The purpose of this study was to develop a laboratory animal model of human shift work. Two methods of monitoring circadian rhythms in rats were employed: an activity wheel cage, where number of wheel revolutions (WR) were counted, and an internal radio transmitter, which recorded gross motor activity (GMA) and body temperature (BT). Rats were implanted with biotelemetry transmitters that detected GMA and BT and were placed in activity wheel cages. A 12 hour/12 hour light/dark cycle was maintained. Subjects were subdivided into two groups: control and experimental. Following a habituation period of 15 days, in which animals had ad-libitum access to food and water and unlimited access to the running wheel, the experimental period ensued for 22 days. Control animals were food restricted and their activity wheels were locked during the light; experimental animals were food restricted and their activity wheels were locked during the dark. At the end of the experimental period, animals were returned to the habituation paradigm for 15 days. Recordings of WR, GMA and BT, as well as daily monitoring of body weight and food intake, indicated that experimental animals resembled humans employed in a shift work schedule. In the experiment, the light entrainable oscillator and the food entrainable oscillator were uncoupled in experimental animals, producing alterations in activity/rest cycles, consummatory behavior, and overt behavior. Since similar alterations occur in shift workers, it is proposed that the experimental paradigm presented in this manuscript is a useful model of shift work and provides a framework upon which future experiments may be conducted.

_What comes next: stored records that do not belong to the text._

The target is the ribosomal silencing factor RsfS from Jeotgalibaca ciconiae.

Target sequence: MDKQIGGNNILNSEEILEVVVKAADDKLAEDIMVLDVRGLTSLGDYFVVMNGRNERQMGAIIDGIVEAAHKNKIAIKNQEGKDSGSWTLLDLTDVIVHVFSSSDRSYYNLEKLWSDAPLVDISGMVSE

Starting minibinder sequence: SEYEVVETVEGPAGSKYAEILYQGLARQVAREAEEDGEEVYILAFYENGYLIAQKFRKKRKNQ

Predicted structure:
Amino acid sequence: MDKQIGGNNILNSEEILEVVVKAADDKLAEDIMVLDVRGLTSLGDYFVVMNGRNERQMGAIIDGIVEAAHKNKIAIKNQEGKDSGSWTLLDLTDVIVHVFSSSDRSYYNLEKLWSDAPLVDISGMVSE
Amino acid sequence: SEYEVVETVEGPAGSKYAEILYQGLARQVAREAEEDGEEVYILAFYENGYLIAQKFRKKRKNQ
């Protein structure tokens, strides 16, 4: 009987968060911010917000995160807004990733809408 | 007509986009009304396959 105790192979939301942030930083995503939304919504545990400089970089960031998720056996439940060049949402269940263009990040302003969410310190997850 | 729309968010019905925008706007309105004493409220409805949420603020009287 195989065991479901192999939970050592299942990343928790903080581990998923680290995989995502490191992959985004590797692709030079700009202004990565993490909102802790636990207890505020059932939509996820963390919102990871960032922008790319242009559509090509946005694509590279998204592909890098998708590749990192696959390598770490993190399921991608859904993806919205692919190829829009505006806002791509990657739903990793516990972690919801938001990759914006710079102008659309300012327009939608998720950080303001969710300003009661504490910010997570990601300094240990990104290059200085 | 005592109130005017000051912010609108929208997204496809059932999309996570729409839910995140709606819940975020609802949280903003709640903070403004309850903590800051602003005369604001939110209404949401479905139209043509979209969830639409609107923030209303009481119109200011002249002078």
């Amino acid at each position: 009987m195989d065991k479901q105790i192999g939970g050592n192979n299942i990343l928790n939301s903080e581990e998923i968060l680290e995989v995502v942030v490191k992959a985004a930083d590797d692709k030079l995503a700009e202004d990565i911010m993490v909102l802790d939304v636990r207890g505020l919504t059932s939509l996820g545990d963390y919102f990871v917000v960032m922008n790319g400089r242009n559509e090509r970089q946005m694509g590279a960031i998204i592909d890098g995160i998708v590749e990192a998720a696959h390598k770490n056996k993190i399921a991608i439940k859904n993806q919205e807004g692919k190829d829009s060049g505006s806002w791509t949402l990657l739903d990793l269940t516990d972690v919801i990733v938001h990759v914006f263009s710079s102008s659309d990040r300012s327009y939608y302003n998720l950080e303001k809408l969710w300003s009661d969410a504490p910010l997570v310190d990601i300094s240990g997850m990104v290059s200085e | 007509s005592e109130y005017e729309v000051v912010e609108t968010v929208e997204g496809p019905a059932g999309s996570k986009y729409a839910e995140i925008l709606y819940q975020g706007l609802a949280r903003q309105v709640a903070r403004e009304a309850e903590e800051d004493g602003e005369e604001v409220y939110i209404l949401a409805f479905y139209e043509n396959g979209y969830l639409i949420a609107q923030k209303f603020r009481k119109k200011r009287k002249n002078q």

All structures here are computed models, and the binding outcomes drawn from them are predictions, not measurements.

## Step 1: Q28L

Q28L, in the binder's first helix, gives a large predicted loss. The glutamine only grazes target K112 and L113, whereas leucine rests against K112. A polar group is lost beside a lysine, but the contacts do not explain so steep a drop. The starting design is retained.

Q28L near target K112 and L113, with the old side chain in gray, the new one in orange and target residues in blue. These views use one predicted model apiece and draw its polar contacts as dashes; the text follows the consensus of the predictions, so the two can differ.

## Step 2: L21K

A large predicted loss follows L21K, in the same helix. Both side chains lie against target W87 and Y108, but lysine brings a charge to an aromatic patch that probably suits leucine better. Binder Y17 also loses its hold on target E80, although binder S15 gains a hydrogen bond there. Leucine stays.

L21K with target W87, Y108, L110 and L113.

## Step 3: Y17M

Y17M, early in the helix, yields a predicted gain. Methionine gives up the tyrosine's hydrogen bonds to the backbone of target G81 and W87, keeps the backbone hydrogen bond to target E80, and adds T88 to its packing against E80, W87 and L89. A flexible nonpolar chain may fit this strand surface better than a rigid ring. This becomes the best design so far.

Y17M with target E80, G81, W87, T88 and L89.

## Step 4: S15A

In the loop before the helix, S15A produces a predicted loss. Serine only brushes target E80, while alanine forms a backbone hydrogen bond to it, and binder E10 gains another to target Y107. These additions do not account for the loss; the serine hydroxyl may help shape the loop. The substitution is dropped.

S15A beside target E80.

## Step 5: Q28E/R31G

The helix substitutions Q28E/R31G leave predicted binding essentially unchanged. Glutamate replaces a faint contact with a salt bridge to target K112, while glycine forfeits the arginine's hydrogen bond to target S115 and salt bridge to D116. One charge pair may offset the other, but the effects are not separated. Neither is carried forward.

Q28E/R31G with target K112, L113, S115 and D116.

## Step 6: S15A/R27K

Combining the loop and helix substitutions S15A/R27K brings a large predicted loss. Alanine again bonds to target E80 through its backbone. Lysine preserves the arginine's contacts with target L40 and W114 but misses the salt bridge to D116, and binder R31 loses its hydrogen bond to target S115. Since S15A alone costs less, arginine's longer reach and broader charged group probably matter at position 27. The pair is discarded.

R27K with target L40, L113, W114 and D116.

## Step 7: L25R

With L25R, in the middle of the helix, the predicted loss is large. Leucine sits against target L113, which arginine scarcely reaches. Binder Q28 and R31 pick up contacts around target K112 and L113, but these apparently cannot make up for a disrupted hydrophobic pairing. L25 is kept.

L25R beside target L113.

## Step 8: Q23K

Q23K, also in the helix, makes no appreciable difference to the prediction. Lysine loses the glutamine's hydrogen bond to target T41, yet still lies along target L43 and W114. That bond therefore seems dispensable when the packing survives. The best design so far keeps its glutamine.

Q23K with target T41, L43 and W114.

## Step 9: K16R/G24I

Telemetry provides new insights into entrainment of activity wheel circadian rhythms and the role of body temperature in the development of ulcers in the activity-stress paradigm.

Two methods of monitoring the circadian rhythm of activity in rodents: (1) an activity wheel cage, which detects the number of wheel revolutions, and (2) an internal radio transmitter, which records gross motor activity (GMA) of the animal, were compared in both normal circadian cycles and during the development of activity-stress ulcers. Rats were implanted with a biotelemetry transmitter that detected GMA and body temperature (BT) and placed in activity wheel cages. A 12 hour/12 hour light/dark cycle was maintained throughout the experiment. Subjects were subdivided into two groups: (1) unlimited access to activity wheel (AW) cages and (2) locked activity wheel (LW) cages. Following an ad-libitum habituation period, animals were allowed food access for 1 hour/day during the light. In the habituation period, the animals showed higher GMA and BT during the dark phase when housed in AW cages than in LW cages. Both GMA and number of wheel revolutions increased dramatically after the onset of food restriction for the AW animals. There was a deleterious drop in BT in AW animals as the food-restricted period continued and a significant correlation existed between severity of ulcerations and BT. The findings of this experiment demonstrate that the activity wheel imposes an alternation of the circadian cycle, which, in turn, influences rhythmicity through reentrainment. Additionally, in the activity-stress paradigm, a significant drop in BT correlates with severity of ulcerations. A disrupted circadian cycle, involving hypothermia, is proposed as the mechanism underlying the demise of animals in the activity-stress paradigm.